# [Task goal]
Both the line below containing "That leucine is" and the line containing "H:K55D + L:G31L", along with every line between them, should be repeated exactly; no other line belongs in the answer.

(Records from a data collection)
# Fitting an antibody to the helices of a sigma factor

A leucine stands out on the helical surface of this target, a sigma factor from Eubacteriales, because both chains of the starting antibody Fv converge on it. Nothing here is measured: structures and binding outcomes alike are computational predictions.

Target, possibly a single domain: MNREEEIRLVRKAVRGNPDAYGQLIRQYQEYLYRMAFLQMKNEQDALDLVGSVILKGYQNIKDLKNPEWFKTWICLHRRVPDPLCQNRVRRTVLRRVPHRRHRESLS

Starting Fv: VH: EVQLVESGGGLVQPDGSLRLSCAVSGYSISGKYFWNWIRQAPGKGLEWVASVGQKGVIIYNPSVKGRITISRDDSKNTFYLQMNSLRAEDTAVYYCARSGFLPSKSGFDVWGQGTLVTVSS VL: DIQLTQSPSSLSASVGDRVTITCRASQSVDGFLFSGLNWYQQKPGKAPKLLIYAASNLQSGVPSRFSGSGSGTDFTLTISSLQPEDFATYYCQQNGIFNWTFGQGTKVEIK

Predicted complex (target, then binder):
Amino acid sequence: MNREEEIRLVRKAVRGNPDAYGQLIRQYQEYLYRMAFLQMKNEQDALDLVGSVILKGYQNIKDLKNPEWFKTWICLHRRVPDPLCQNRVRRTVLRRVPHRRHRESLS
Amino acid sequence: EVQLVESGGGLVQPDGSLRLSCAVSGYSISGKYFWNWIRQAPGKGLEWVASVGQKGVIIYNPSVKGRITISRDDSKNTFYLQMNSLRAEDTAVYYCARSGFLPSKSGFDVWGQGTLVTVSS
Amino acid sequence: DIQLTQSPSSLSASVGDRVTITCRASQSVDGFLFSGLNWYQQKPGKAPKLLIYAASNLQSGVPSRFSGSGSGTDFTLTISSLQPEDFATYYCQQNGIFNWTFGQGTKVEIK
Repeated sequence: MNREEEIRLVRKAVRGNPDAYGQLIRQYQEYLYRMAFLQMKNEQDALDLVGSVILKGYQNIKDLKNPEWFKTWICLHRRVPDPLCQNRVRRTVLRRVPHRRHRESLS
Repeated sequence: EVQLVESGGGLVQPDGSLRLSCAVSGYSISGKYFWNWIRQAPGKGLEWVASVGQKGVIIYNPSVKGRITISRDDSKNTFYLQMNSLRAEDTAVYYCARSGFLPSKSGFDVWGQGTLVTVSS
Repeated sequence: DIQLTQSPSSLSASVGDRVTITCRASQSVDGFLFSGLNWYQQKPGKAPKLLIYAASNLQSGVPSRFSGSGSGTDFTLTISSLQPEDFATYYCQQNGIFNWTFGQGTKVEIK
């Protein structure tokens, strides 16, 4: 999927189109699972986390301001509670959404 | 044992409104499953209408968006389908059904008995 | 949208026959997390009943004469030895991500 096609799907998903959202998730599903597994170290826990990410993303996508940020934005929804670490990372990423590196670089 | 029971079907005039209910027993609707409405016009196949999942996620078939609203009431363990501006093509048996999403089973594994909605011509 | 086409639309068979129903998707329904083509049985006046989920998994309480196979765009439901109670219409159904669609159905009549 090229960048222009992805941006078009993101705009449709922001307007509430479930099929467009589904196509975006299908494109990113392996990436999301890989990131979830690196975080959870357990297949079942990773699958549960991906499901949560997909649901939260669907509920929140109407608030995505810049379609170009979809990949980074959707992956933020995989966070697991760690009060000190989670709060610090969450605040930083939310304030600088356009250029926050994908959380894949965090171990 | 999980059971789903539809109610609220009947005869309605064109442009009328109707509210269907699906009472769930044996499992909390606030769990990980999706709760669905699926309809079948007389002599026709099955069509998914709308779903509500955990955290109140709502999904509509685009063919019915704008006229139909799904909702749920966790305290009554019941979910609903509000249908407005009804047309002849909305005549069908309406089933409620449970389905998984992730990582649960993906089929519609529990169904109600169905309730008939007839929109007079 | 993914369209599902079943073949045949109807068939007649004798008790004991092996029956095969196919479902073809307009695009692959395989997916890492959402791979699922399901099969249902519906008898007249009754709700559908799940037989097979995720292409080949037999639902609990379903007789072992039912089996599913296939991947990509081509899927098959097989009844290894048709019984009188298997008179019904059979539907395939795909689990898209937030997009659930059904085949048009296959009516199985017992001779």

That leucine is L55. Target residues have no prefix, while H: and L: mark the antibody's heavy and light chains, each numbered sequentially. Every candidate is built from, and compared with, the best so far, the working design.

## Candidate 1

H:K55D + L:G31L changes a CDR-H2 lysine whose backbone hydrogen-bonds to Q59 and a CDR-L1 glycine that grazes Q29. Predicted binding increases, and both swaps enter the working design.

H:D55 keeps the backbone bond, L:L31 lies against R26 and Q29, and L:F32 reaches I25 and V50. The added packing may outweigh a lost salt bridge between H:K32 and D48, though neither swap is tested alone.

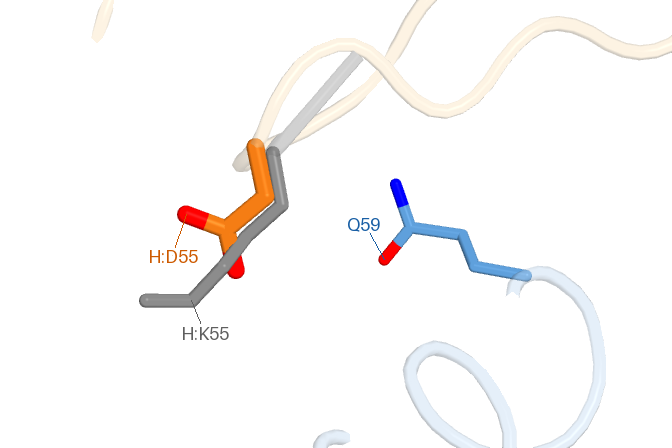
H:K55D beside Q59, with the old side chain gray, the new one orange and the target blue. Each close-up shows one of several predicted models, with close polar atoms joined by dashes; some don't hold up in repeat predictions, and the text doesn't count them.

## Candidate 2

# [Result for this task]
That leucine is L55. Target residues have no prefix, while H: and L: mark the antibody's heavy and light chains, each numbered sequentially. Every candidate is built from, and compared with, the best so far, the working design.

## Candidate 1

H:K55D + L:G31L changes a CDR-H2 lysine whose backbone hydrogen-bonds to Q59 and a CDR-L1 glycine that grazes Q29. Predicted binding increases, and both swaps enter the working design.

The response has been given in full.